While waiting for the water to boil, add hamburger meat, onion, bell pepper, carrots, and jalapeno into a large skillet to brown.
Once the water begins to boil, add in Barilla Pasta Jumbo Shells and cook al dente.
After the meat has been browned, add the taco seasoning packet and water.
Bring to a boil then reduce heat to medium-low and cover for approximately 5-10 minutes.
Add frozen corn and 1/3 of the queso fresco cheese into the taco meat to heat up and melt the cheese. (should take about 5 minutes)
Stir together well.
Once the shells have cooked to al dente, remove them from heat and drain into a strainer then rinse with cool water. Set aside until meat is finished cooking.

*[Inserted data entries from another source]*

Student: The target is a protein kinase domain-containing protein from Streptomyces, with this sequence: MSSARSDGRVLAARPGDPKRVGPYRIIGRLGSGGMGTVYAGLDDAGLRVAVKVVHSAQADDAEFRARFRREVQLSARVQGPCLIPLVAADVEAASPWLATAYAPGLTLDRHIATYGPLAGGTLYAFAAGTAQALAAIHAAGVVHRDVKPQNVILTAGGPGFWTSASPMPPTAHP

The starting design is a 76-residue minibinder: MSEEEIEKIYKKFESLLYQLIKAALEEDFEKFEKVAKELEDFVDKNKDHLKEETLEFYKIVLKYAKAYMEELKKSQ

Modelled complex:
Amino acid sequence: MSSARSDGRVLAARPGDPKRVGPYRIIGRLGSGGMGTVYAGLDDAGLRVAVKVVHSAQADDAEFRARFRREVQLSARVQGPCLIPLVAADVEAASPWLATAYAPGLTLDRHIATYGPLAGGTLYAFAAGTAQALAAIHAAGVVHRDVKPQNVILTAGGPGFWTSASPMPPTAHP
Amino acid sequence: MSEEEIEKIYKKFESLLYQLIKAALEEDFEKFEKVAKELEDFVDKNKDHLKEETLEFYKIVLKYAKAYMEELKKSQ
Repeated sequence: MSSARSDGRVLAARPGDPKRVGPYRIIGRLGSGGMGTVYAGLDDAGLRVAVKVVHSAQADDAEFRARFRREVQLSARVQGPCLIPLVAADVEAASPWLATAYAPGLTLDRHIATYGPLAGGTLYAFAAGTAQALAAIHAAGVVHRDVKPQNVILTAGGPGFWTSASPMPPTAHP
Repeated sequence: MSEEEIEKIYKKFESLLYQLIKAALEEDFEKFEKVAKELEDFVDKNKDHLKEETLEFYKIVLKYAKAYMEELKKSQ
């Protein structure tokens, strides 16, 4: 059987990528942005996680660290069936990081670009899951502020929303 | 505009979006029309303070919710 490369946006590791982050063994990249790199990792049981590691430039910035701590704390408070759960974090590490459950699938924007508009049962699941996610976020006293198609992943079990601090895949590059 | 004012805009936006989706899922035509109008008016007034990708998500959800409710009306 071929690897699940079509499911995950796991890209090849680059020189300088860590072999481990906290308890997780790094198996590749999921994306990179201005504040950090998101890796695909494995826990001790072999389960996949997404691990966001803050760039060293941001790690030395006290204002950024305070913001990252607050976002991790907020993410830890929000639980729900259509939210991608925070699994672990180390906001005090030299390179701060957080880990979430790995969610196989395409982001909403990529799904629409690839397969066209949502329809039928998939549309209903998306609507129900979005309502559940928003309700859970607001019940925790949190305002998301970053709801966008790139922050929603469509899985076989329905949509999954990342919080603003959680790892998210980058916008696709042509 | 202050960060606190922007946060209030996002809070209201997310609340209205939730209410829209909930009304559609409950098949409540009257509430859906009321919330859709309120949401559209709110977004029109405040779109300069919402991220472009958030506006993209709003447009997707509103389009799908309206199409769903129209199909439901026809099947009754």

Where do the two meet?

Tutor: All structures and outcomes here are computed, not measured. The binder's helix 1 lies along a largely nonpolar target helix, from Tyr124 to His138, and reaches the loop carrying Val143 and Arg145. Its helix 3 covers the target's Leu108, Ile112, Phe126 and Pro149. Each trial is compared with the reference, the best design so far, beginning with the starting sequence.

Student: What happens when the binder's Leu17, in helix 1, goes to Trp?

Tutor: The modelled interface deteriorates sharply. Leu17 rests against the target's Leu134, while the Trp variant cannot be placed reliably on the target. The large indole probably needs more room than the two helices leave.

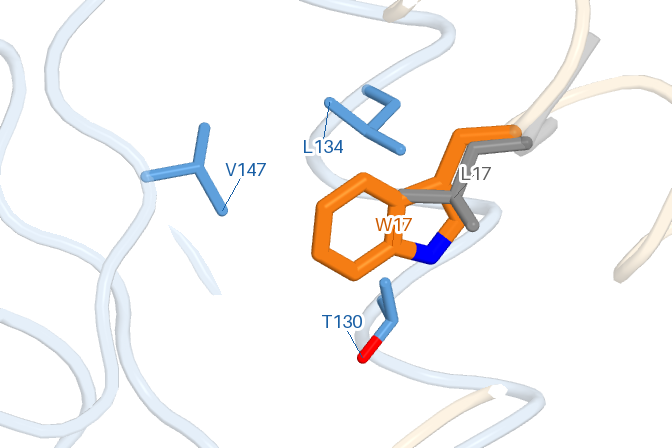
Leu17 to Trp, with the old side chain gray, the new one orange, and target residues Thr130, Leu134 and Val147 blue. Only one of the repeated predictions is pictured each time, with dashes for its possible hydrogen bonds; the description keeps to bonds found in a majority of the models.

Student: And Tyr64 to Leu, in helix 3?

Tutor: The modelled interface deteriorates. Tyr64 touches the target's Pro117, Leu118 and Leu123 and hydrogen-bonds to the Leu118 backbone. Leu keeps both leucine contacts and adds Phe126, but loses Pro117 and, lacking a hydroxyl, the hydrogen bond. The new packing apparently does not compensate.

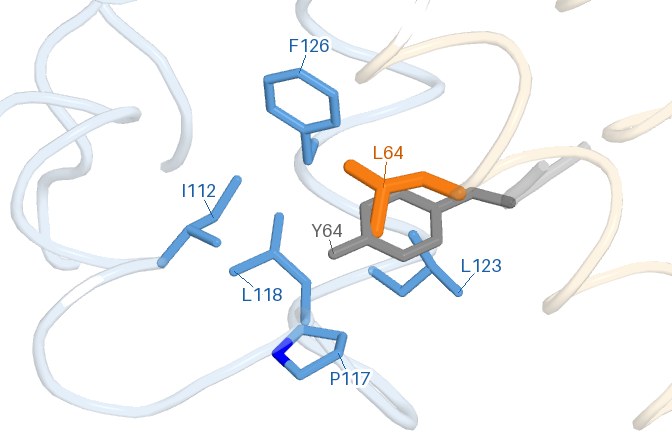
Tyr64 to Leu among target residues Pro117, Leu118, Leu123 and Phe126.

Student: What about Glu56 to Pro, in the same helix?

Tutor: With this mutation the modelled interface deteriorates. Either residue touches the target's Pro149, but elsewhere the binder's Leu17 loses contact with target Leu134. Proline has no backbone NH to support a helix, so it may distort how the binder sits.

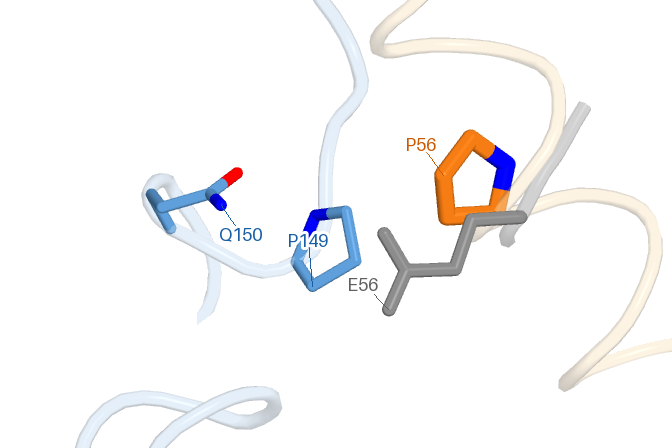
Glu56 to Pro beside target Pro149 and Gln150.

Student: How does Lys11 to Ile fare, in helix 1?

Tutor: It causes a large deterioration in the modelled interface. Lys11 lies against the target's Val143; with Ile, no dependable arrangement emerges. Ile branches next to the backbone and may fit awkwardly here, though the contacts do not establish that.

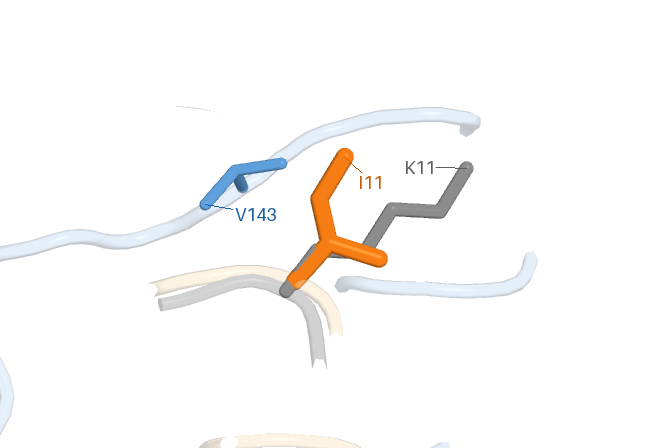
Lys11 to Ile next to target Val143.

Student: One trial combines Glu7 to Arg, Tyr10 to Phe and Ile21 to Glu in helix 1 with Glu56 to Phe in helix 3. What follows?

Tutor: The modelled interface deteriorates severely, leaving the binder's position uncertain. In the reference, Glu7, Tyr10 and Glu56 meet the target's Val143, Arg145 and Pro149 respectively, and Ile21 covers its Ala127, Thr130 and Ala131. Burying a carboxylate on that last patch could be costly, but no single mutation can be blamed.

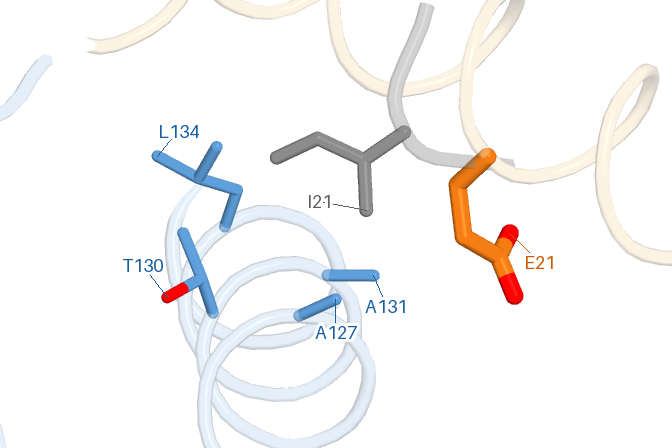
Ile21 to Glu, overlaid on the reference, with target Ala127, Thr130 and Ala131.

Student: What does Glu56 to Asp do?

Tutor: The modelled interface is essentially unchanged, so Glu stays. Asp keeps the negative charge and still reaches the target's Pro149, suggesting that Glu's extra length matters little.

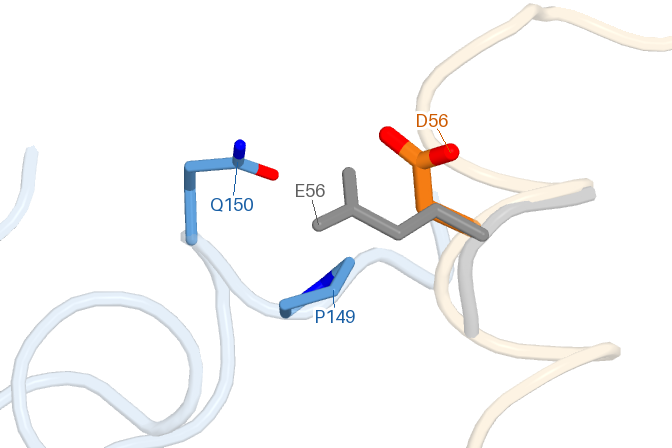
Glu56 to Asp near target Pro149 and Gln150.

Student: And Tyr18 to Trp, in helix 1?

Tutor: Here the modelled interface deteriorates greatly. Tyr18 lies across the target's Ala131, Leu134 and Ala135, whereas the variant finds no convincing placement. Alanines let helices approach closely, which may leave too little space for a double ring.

Lay out parchment paper on the kitchen countertop and place each jumbo shell separately so they do not stick to one another. (great way to get the kids involved with helping cook dinner)
Before adding the black beans to the taco meat, make sure you rinse them well in a strainer. Add black beans at the last minute to heat up. Mix only occasionally so you don’t mash up the beans.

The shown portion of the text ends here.